Start of Block

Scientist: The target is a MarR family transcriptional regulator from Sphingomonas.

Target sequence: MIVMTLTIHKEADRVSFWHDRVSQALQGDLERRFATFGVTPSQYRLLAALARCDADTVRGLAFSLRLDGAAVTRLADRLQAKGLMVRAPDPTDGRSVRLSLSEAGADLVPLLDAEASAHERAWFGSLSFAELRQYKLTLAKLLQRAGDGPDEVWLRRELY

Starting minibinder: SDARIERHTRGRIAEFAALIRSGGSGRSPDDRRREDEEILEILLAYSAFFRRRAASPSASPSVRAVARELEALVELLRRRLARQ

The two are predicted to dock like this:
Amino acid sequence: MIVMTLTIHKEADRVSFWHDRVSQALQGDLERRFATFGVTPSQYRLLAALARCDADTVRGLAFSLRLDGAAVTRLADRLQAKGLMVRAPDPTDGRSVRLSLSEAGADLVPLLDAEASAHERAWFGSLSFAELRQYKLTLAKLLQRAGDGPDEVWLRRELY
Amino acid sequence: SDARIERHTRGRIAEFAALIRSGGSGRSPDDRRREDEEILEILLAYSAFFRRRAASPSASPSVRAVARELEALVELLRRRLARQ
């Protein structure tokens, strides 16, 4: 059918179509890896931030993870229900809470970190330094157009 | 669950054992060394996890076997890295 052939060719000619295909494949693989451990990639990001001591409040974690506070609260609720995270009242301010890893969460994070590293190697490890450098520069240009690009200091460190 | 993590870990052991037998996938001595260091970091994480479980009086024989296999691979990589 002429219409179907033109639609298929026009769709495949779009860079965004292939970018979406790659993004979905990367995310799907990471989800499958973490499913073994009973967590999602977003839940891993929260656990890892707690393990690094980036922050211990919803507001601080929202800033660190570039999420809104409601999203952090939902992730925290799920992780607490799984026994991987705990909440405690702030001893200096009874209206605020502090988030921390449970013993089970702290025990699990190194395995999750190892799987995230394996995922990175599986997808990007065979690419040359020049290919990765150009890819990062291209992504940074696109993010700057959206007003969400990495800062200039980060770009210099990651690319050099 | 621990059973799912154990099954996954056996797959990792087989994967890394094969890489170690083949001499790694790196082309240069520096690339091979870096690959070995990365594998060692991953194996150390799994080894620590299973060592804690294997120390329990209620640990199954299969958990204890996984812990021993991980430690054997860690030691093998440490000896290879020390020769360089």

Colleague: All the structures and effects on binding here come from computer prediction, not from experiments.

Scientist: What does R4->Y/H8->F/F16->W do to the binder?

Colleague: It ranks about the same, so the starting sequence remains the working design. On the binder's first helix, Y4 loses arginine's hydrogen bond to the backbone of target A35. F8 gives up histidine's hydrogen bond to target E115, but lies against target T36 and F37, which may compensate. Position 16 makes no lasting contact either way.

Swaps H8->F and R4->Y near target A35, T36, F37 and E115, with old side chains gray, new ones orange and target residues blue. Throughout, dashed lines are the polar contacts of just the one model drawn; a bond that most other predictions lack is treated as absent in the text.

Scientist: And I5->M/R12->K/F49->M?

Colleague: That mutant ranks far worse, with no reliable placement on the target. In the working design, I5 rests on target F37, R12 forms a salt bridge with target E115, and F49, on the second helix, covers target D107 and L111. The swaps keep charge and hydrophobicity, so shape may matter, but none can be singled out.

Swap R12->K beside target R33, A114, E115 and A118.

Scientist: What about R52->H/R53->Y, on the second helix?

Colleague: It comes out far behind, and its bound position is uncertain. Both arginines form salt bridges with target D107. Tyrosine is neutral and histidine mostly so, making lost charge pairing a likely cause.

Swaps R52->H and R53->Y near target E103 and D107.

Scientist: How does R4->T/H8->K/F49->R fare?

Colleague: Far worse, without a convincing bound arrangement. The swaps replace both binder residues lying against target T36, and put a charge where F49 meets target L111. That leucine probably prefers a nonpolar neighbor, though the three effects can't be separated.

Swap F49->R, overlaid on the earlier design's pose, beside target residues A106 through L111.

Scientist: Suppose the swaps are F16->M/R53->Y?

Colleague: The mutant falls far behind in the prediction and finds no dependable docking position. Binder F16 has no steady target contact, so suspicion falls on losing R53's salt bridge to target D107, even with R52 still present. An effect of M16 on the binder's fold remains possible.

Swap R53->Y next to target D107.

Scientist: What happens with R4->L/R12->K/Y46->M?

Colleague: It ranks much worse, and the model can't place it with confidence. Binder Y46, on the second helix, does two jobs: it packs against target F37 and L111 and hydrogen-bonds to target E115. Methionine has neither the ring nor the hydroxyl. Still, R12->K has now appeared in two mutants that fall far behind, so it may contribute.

End of Block

:: WHAT TO DO ::
Go through the records line by line, and copy each line that holds the string "from".

:: YOUR RESPONSE ::
Scientist: The target is a MarR family transcriptional regulator from Sphingomonas.
Colleague: All the structures and effects on binding here come from computer prediction, not from experiments.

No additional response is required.